The nanotubes secure method of storing and transporting hydrogen.The future development of systems with hydrogen as fuel may depend on whether or not to develop a secure method of transporting and storing hydrogen. A car that runs through the combustion of hydrogen with oxygen to produce only water as waste. On paper, it is the perfect environmentally friendly car. But its implementation is facing many challenges, including the availability of a safe way to transport and store hydrogen. Today, hydrogen is stored and transported at low temperatures and air bottles to be treated carefully, since this gas is very unstable and any stroke can be dangerous. Carbon nanotubes have been proposed as candidates to store large quantities of hydrogen safely. At the Institute of Material Science of Barcelona (ICMAB), Laboratory equipment Electronic Structure of Materials, is working on a project with the U.S. company Air Products to find out how to store hydrogen in carbon nanotubes.
They store hydrogen like sponges, although it is unclear how "has been shown that carbon nanotubes store hydrogen, though not really know how," In several experiments, the researchers explain, it was found that when deposited carbon nanotubes inside a pressure chamber and hydrogen is admitted into the chamber, later, again leaving out the hydrogen in the chamber, the amount of gas is less outgoing than incoming. The difference is that corresponding to hydrogen has been incorporated into the nanotube, so as comparable to a liquid would be trapped in a sponge. The fullerene, a C60 molecule has the shape of a truncated icosahedron, equal to that of a ball football. In whom it is believed that hydrogen could be stored, with a stability greater than that provided by the nanotubes.
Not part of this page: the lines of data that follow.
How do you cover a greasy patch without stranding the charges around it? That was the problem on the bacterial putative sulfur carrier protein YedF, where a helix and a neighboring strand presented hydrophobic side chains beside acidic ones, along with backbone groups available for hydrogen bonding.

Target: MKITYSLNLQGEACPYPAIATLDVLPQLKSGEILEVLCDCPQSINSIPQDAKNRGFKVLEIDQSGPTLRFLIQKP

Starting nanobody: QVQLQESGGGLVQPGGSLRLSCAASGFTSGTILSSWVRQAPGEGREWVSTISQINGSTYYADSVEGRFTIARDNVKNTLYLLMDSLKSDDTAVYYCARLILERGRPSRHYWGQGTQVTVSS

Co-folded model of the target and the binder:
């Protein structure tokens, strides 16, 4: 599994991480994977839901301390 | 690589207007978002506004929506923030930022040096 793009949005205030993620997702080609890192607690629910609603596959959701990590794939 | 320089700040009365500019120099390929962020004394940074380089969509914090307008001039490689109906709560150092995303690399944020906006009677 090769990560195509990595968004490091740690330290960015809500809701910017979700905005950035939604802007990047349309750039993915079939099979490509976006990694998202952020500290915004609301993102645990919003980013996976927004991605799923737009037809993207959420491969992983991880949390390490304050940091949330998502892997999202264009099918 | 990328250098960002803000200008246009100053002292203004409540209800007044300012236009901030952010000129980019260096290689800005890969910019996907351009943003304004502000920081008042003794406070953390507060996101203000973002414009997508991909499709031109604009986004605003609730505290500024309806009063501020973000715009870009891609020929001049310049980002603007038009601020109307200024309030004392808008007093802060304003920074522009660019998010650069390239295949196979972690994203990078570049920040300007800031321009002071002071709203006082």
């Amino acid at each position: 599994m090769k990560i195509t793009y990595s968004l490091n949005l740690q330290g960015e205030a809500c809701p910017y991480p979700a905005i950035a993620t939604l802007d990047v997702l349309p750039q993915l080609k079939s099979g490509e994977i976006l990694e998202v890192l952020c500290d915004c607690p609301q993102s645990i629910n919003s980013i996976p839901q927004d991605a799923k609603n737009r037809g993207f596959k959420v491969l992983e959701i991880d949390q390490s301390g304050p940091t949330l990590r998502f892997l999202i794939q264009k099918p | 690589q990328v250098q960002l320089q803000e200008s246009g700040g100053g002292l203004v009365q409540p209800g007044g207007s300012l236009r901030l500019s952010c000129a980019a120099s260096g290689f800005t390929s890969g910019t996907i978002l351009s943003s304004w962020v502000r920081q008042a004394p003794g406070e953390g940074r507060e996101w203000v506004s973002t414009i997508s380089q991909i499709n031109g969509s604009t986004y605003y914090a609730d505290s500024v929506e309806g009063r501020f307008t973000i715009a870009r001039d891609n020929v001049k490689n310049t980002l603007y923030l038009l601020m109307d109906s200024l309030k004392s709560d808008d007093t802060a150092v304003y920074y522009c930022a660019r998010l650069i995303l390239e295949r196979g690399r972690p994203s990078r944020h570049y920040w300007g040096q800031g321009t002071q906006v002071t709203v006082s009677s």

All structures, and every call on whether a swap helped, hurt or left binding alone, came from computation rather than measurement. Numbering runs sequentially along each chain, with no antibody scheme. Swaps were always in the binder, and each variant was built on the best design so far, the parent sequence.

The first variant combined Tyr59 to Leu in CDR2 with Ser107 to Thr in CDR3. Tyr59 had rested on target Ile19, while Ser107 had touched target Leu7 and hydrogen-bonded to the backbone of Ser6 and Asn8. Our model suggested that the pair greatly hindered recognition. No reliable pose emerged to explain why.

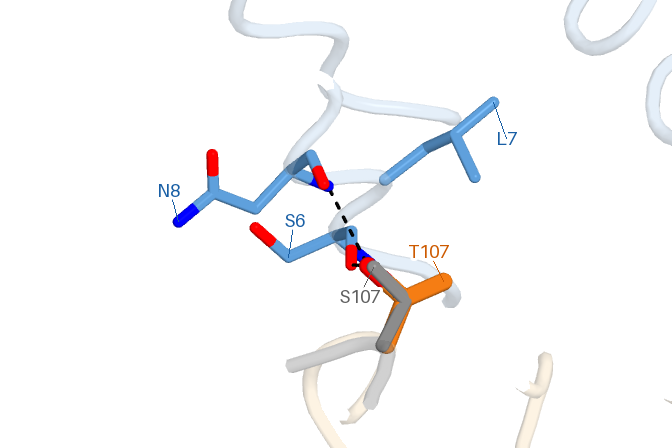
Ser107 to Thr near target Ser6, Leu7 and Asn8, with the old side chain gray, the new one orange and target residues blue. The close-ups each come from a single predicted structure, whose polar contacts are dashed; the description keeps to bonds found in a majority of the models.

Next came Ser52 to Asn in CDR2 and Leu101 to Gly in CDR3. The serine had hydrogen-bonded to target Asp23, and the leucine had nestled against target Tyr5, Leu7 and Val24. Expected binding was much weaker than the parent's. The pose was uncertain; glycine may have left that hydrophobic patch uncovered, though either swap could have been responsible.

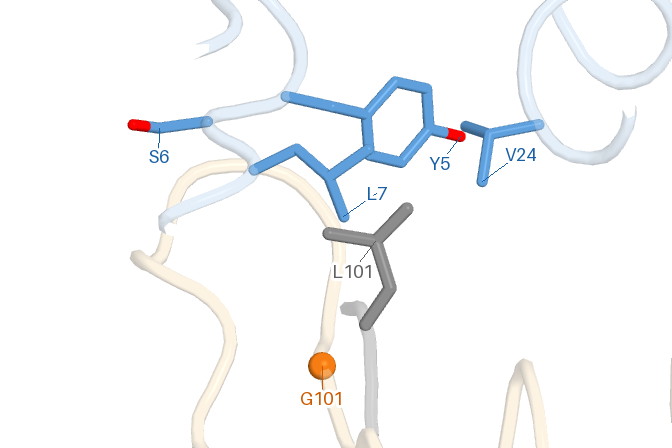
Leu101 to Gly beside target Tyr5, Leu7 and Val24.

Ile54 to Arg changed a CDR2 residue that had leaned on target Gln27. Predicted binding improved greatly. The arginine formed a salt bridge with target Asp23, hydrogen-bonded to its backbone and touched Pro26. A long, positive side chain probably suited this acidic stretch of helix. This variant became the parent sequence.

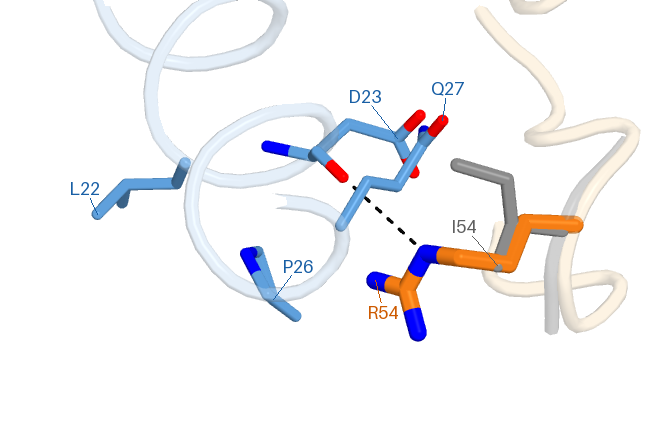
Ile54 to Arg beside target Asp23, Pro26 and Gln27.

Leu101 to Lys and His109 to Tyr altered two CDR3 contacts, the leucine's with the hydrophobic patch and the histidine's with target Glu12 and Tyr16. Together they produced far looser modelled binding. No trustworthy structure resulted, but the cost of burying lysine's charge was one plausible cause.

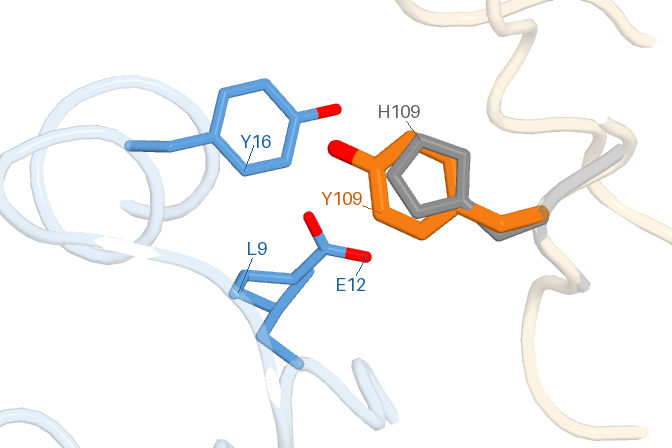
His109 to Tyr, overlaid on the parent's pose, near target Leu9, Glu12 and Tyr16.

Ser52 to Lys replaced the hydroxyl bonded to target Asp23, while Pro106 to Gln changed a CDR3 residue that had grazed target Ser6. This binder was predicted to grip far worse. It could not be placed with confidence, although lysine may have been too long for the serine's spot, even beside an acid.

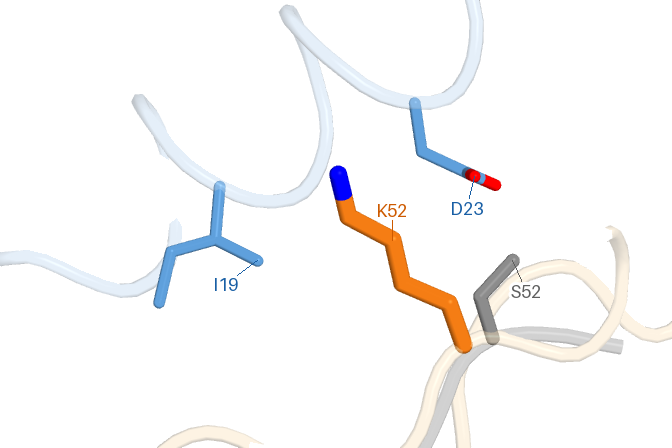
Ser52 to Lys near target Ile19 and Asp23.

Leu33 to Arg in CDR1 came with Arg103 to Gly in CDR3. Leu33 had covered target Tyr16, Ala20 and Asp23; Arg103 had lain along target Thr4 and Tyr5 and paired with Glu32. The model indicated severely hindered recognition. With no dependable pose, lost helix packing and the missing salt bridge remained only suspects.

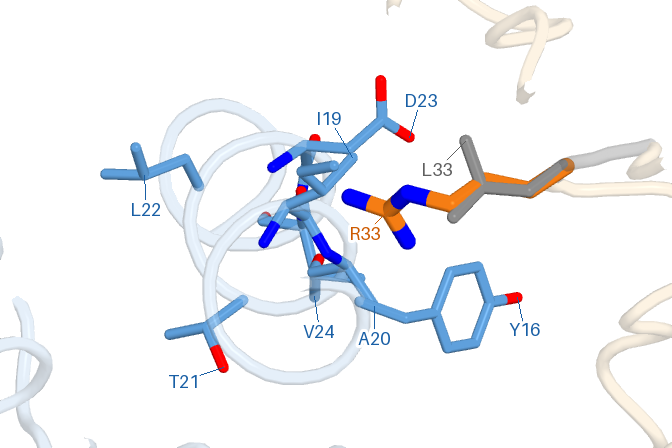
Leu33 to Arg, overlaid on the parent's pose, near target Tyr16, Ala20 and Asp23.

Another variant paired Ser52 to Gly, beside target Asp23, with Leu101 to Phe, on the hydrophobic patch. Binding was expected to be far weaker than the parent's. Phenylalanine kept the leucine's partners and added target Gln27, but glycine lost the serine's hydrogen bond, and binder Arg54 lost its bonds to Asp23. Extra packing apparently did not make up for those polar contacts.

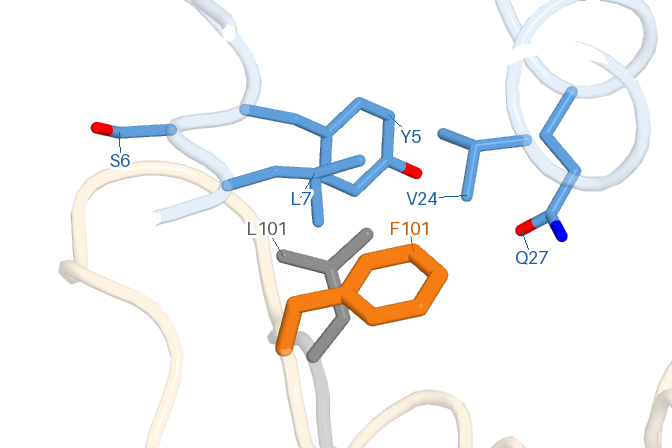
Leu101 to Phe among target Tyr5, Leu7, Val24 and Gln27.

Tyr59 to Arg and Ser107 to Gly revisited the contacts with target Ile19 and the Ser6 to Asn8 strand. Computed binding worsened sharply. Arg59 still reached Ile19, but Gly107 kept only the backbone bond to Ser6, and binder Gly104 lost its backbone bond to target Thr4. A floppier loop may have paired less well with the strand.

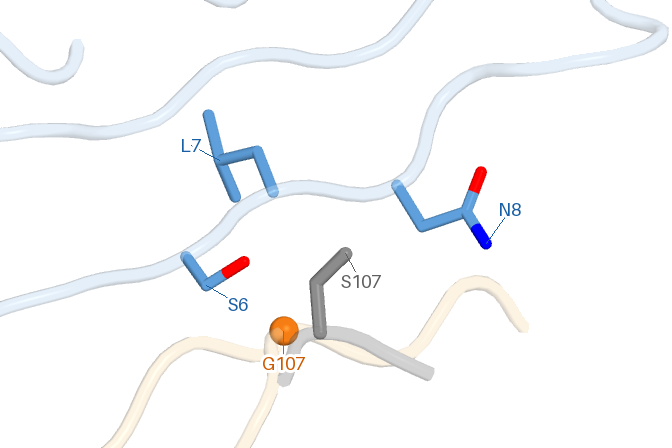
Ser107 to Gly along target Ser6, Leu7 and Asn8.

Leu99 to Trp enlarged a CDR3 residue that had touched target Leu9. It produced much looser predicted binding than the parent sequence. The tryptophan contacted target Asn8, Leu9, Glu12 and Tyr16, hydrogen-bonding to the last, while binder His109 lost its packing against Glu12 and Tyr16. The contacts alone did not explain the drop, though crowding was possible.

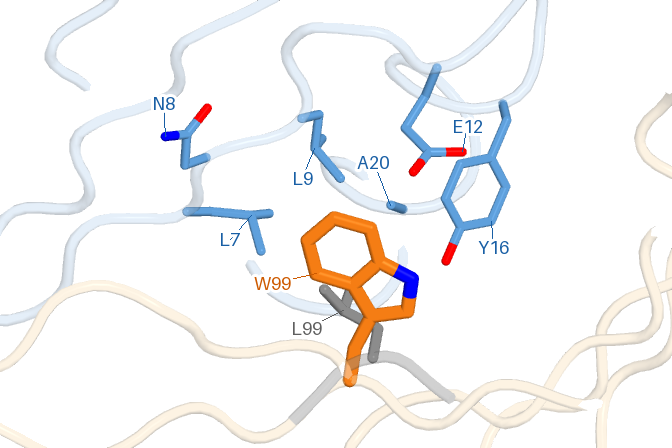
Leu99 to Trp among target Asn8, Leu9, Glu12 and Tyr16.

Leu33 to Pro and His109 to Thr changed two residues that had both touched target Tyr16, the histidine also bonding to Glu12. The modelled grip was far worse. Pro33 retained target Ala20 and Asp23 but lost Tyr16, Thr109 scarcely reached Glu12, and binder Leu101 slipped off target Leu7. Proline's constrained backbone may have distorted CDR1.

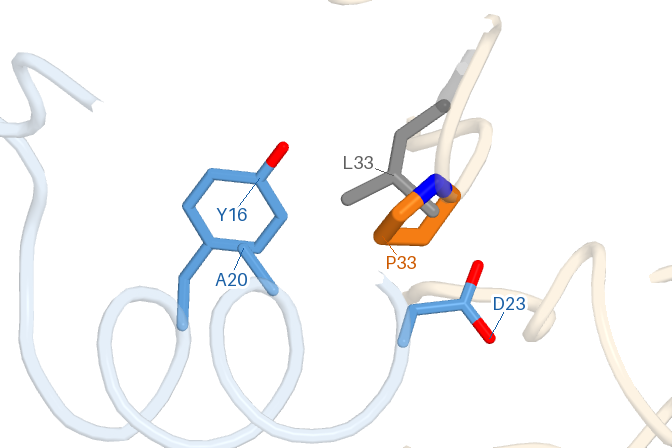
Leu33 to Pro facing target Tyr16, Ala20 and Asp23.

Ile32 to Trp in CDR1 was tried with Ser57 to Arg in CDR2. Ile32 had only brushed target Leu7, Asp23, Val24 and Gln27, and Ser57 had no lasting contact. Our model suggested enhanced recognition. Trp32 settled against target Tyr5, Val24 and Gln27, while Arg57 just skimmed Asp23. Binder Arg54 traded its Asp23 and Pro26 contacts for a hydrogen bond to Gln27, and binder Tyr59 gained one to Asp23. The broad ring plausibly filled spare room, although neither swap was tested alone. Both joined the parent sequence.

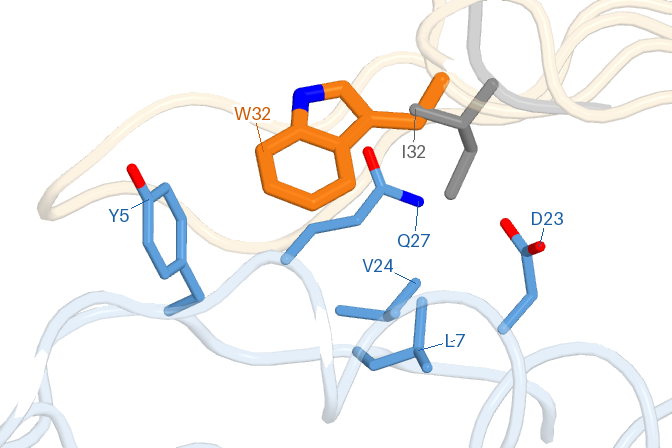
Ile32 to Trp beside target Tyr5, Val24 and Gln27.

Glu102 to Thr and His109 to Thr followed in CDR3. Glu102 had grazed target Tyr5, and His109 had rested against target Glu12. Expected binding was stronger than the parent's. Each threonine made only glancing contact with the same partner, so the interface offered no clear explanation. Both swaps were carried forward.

Chemical Sensors with nanotubes. Two research groups, one from the University of California at Berkeley and a Stanford University have shown that carbon nanotubes could be optimal chemical sensors capable of detecting very small concentrations of toxic gases. The detection of gas molecules is critical in environmental monitoring, control of chemical processes in space missions and in agriculture and medicine. Without going any further, the detection of nitrogen dioxide (NO2) plays an important role in the analysis of pollution resulting from combustion or automotive emissions, detection of ammonia (NH3) receives a special interest in industrial environments, biological and doctors. nanotubes synthesized by different techniques, creating single-walled tubes, tubes layers walls, plus "strings" attached braided tube laterally to each other by weak van of Waals forces. The electric character, metallic or semiconducting of the nanotubes depends on structural details like the precise form of cut and roll it up graphitics, and the presence of defects and impurities. Each different configuration is sensitive to a specific gas molecule.The extreme sensitivity of electrical properties to the presence of gas molecules absorbed on the tube are the reason that has led to propose the use of carbon nanotubes as novel chemical sensors. The substantial change in resistance and drastic change thermoelectric power show that the nanotubes act as highly sensitive oxygen sensors.